La seconda questione che appare attualmente insolubile è quella della vaccinazione contro il Covid-19. Tutti gli scienziati concordano nel non vedere all’orizzonte altra modalità realistica di affrontare il virus. Nessuno però si sbilancia troppo nel dare indicazioni concrete: a) riguardo i tempi in cui il vaccino sarà a disposizione in un numero adeguato di dosi (milioni di milioni); b) se, per abbattere questi tempi, sia lecito, scientificamente ed eticamente, ridurne la sperimentazione e rinunciare a praticarla su "volontari", "assoldando" con congrue retribuzioni, magari nei paesi del Terzo mondo, i soggetti da coinvolgere nelle complesse (e rischiose!) pratiche sperimentali; c) a chi fornire prioritariamente il vaccino: c/1 se ai cittadini dei Paesi che per primi riusciranno a produrlo, c/2 se in base alle classi di età, c/3 se (ahimè!) a chi sarà in grado di pagarne il prezzo di mercato; d) su chi si dovrebbero scaricare i costi non solo della ricerca per mettere a punto i vaccini, ma quelli (ancora ben lontani dall’essere determinati) della loro produzione; e) se la somministrazione dei vaccini debba avvenire su base volontaria o debba essere resa obbligatoria per legge; e infine f) come sarà possibile fronteggiare la contestazione, già pienamente avvertibile, dei no-vax. Gli unici parlar chiaro sono papa Francesco e il segretario generale dell’Onu Antonio Guterres: assicurare l’opportunità della vaccinazione, non appena sarà possibile, gratuitamente a tutti, nessuno escluso.
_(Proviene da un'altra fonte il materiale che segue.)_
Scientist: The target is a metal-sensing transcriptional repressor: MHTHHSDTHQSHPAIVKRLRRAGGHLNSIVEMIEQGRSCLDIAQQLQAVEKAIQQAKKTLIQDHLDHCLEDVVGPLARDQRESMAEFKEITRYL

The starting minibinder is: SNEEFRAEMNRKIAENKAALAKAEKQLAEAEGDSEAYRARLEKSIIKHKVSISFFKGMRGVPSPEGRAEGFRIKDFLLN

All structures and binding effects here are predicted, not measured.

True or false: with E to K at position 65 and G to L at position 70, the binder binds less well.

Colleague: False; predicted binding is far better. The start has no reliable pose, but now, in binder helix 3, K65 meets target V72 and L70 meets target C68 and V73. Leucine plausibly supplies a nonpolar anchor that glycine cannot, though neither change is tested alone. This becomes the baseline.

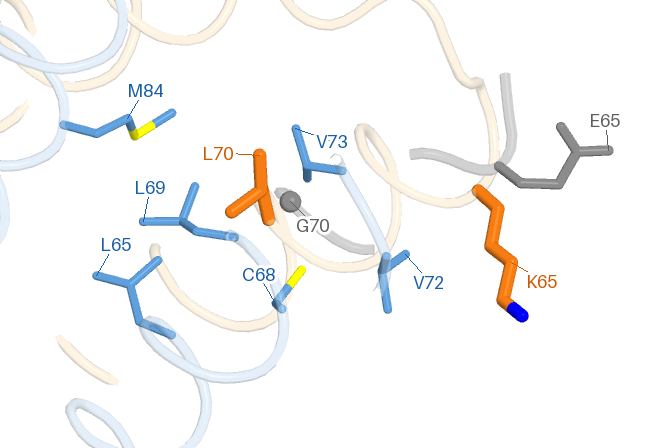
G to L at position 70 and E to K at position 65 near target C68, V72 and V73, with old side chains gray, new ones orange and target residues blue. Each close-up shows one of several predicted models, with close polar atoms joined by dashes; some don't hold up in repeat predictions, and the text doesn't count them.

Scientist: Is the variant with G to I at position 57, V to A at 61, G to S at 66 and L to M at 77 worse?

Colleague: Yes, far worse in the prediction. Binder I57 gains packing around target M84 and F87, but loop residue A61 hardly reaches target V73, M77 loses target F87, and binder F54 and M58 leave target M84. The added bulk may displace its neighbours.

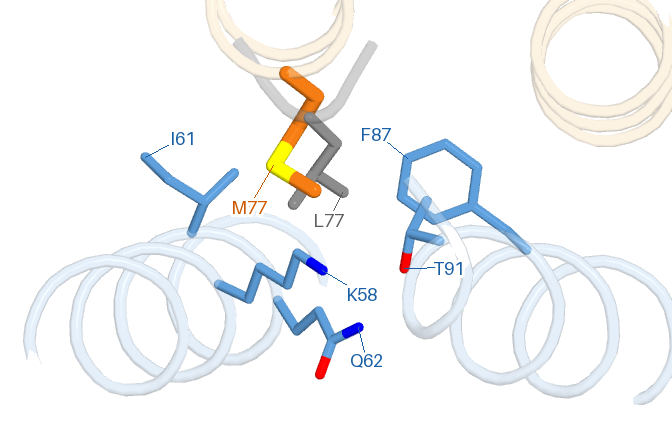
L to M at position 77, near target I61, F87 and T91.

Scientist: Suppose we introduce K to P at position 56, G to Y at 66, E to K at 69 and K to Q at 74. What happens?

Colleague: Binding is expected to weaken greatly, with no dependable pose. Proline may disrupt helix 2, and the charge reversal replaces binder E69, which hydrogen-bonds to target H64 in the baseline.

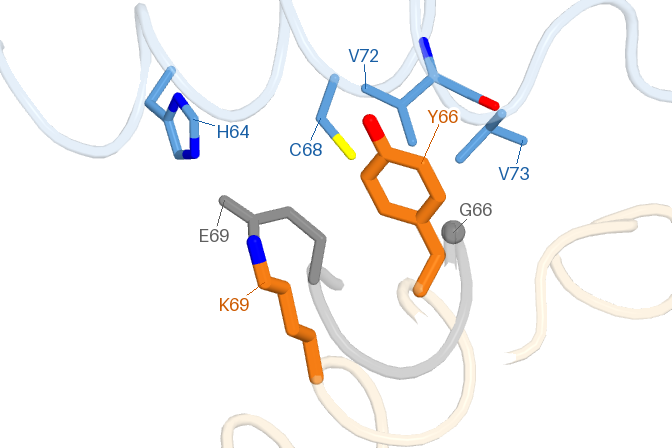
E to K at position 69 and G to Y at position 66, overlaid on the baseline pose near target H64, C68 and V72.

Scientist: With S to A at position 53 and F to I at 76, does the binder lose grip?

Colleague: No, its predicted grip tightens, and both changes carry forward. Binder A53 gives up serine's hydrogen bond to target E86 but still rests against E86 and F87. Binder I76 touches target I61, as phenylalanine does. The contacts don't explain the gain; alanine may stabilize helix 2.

La terza questione è la più sottile, ma è anche nello stesso tempo, quella antropologicamente più rilevante. Agli osservatori più attenti non sarà sfuggita l’alterazione dei rapporti tra i 'sani' e i 'contagiati', includendo in questa categoria non gli affetti da coronavirus, ma tutti coloro che pur non avendo sintomi di nessun genere sono positivi ai tamponi, vincolati alla quarantena e obbligati almeno moralmente a 'distanziarsi'. È illusorio pretendere che non si attivi uno 'stigma' (ancorché sgradevolissimo da ammettersi) nei confronti di queste persone. Ed è ancora più illusorio ritenere che queste persone poste di fronte all’evidenza (in genere inaspettata) della loro vulnerabilità non debbano sentirne un ruvido contraccolpo, in termini di autostima, di perdita dii apertura fiduciosa al futuro, di indebolimento delle loro capacità relazionali. È, questa, una grande sfida che l’umanità, agli inizi del XXI secolo, sembra non essere pronta ad affrontare: lo stesso moltiplicarsi degli appelli alla solidarietà (spesso inascoltati) mostra che proprio questo è il punto debole dell’umanità di oggi. Per questo lo stigma sociale che, ci piaccia o no, grava su chi è portatore di coronavirus è una sfida che va affrontata a ogni costo, perché mette in gioco la dinamica più preziosa della nostra identità antropologica, quella relazionale.